252 km. 2 juillet 1952

- Un Tour particulièrement éprouvant
Les commentateurs sont unanimes pour déclarer qu’il s’agit d’un des Tours les plus difficiles depuis la guerre. Lisons Pierre Chany : « A la chaleur qui sévit depuis le départ, il faut ajouter les difficultés offertes par des parcours, différents dans leurs aspects, mais toujours déprimants. Dans l’Ouest, c’étaient de petites côtes du genre « casse-pattes » qui se succédaient à un rythme endiablé ; dans le Nord, les pavés de « l’enfer », et maintenant les cols vosgiens (Grosse-Pierre ; Bussang ; Ballon d’Alsace ; Hunsrück et Amic). Bref, la plupart accusent la fatigue et les abandons se multiplient. »
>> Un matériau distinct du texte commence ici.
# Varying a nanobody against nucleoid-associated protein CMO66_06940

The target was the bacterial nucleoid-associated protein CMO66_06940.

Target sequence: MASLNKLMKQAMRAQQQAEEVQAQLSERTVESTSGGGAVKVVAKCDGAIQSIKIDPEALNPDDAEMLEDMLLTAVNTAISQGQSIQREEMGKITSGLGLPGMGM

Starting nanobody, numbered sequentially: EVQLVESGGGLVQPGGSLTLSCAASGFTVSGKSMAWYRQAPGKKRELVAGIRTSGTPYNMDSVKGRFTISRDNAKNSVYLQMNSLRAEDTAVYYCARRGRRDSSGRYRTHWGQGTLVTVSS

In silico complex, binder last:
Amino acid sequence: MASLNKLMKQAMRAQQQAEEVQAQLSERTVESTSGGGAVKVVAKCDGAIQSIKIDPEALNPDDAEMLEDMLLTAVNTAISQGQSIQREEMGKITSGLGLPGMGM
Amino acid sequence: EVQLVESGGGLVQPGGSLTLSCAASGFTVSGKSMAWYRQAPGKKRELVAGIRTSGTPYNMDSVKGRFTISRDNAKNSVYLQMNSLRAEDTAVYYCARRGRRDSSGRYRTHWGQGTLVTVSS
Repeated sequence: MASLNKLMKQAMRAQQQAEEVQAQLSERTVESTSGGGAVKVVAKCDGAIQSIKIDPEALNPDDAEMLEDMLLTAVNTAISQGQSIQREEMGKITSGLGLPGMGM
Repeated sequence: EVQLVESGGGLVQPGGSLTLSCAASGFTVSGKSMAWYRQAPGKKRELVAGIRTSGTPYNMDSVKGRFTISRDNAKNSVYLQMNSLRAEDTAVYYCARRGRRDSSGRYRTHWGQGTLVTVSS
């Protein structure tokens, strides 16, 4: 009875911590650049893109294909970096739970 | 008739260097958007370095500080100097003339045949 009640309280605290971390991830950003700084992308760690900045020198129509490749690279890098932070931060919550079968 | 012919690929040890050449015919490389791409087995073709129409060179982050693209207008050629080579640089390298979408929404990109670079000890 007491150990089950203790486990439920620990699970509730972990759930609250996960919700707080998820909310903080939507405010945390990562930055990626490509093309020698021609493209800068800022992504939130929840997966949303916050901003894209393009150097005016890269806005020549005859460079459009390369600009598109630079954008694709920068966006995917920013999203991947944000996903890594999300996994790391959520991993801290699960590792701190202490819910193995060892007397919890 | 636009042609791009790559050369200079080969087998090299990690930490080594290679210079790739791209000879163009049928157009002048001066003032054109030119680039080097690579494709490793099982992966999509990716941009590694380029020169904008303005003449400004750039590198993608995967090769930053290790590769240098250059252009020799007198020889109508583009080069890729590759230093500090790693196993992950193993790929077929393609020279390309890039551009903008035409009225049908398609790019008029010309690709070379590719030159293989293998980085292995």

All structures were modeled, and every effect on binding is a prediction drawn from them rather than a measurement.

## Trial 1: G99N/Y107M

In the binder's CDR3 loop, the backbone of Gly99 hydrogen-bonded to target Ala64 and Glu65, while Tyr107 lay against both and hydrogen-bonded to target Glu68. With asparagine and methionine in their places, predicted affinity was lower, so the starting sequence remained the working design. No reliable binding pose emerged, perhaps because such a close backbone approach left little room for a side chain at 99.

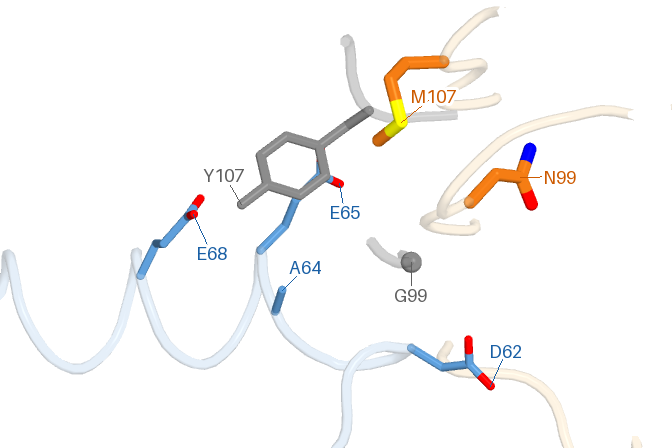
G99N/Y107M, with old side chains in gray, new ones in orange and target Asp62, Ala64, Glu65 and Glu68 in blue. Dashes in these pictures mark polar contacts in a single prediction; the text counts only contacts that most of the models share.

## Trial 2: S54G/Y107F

Il y en aura 8 aujourd’hui. Citons parmi les plus marquants celui de Vanderstockt, 5ème du général ce matin ou celui, consécutif à sa chute dans le Ballon, de Marcel Dussault. Le coureur du Nord-Est - Centre, évanoui, saignait de l’oreille. On a, un moment, craint le pire avant que des nouvelles rassurantes ne parviennent de l’hôpital.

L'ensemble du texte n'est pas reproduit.